Every line of the data that includes "like" should be copied out.

━━━ Dataset entries ━━━

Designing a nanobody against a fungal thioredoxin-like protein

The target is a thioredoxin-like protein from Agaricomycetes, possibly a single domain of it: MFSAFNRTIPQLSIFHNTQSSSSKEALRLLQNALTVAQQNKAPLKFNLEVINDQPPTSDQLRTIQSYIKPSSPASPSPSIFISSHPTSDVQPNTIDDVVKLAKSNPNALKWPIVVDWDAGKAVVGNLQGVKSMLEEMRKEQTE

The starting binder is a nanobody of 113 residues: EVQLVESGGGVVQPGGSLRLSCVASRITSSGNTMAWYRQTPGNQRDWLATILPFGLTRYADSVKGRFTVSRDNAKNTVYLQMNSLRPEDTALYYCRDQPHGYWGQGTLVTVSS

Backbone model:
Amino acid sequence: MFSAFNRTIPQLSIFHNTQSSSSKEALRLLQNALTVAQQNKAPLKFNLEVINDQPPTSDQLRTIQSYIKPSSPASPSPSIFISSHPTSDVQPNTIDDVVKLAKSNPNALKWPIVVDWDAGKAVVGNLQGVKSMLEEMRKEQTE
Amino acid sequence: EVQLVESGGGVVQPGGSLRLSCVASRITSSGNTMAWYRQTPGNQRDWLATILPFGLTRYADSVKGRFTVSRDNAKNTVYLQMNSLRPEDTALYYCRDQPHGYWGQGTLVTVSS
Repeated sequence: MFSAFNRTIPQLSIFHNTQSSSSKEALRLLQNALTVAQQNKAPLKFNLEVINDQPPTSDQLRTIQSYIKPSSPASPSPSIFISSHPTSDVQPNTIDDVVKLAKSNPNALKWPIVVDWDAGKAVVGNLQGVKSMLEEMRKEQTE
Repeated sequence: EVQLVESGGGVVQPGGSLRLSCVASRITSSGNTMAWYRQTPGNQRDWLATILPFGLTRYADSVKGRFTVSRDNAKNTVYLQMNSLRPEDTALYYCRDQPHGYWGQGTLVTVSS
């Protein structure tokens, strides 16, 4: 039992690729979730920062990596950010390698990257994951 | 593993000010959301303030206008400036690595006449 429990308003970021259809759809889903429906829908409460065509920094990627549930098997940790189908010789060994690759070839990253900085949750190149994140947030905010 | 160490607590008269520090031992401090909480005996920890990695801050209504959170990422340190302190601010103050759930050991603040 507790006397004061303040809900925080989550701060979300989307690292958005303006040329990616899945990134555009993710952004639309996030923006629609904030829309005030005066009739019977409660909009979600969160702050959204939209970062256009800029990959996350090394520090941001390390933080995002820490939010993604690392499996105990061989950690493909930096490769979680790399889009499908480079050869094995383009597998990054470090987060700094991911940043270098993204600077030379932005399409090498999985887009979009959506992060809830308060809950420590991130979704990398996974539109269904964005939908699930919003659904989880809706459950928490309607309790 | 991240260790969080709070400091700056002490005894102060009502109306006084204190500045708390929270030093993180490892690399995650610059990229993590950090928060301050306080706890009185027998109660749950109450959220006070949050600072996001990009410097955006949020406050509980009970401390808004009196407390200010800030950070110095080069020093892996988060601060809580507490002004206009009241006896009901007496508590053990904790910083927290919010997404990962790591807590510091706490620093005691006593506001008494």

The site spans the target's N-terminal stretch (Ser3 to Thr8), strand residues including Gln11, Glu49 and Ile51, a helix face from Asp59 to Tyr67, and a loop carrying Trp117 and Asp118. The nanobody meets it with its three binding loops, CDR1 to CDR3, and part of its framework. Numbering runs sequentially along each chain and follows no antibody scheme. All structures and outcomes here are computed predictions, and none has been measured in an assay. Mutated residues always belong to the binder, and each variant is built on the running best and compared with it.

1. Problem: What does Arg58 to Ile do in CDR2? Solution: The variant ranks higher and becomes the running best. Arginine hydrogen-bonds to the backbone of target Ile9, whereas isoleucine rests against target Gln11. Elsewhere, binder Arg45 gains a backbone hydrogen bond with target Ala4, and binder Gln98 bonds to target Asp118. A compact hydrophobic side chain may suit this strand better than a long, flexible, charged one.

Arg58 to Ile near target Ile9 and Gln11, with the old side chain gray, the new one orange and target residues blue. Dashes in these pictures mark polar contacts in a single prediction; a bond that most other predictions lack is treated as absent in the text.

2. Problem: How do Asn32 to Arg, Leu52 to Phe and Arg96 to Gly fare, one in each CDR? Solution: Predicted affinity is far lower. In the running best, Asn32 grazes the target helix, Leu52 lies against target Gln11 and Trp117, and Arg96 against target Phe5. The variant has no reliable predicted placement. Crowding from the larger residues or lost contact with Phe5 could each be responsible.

━━━
━━━ Dataset entries ━━━

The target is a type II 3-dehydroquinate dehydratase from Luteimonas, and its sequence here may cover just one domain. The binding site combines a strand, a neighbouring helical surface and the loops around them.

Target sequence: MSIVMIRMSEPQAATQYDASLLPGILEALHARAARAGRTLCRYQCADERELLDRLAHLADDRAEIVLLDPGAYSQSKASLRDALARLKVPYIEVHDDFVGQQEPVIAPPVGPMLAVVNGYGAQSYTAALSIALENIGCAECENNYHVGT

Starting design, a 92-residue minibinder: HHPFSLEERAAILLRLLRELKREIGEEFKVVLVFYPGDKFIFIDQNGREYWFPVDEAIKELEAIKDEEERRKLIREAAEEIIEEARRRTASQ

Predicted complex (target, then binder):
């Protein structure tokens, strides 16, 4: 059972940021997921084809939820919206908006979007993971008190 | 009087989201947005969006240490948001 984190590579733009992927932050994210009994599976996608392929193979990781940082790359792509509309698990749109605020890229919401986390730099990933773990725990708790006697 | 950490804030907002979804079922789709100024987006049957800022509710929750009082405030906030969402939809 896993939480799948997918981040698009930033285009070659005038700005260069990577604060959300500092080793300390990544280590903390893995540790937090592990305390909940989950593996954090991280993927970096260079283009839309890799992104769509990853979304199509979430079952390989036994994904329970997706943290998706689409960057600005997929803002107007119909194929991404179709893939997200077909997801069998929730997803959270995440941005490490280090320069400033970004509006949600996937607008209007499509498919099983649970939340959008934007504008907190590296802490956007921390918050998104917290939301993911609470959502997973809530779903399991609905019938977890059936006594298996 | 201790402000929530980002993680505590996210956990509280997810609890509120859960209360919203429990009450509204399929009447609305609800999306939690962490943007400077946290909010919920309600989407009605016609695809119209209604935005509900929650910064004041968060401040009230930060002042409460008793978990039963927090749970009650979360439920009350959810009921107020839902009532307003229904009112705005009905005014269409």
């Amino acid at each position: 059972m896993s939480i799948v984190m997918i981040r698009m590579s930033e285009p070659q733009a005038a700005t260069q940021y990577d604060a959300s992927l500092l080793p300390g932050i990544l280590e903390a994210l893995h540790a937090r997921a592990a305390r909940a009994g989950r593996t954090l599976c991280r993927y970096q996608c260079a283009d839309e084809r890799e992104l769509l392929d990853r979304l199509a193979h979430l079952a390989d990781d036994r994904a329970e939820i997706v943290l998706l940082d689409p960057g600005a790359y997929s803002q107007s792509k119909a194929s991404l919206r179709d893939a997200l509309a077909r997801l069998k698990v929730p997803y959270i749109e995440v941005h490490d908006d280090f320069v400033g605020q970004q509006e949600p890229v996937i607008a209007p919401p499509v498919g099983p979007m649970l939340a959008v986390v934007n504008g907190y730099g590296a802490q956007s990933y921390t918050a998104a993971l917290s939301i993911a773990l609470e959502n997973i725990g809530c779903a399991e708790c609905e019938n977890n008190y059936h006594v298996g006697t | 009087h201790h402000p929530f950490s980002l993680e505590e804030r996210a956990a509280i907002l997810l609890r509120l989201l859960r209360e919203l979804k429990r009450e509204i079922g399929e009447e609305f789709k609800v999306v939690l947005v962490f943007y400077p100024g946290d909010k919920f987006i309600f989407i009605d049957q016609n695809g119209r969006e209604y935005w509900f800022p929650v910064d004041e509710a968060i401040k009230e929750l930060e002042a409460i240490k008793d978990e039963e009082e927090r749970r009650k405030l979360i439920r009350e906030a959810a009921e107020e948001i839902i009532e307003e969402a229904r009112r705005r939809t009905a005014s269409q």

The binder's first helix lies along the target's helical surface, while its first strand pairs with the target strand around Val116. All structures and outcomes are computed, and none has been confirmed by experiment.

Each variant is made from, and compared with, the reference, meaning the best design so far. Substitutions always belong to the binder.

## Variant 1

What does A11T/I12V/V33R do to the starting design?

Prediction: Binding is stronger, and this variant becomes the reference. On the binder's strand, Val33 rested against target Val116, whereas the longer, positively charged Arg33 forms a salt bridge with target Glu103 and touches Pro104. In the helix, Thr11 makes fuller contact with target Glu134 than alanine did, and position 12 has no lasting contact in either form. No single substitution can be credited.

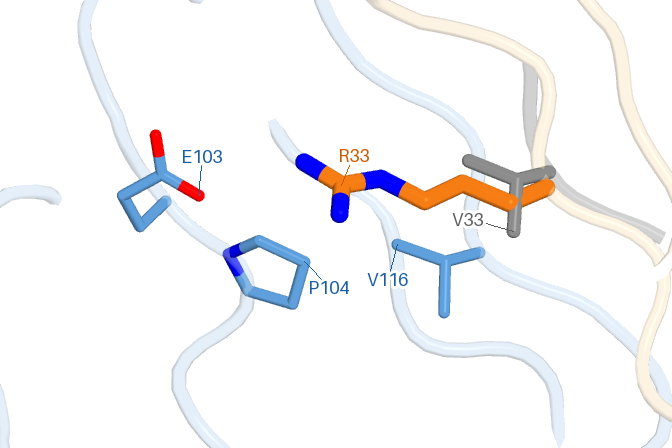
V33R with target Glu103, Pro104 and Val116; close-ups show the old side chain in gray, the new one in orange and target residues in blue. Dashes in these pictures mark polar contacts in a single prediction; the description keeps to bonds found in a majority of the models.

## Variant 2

━━━

◆ Your solution:
Designing a nanobody against a fungal thioredoxin-like protein
The target is a thioredoxin-like protein from Agaricomycetes, possibly a single domain of it: MFSAFNRTIPQLSIFHNTQSSSSKEALRLLQNALTVAQQNKAPLKFNLEVINDQPPTSDQLRTIQSYIKPSSPASPSPSIFISSHPTSDVQPNTIDDVVKLAKSNPNALKWPIVVDWDAGKAVVGNLQGVKSMLEEMRKEQTE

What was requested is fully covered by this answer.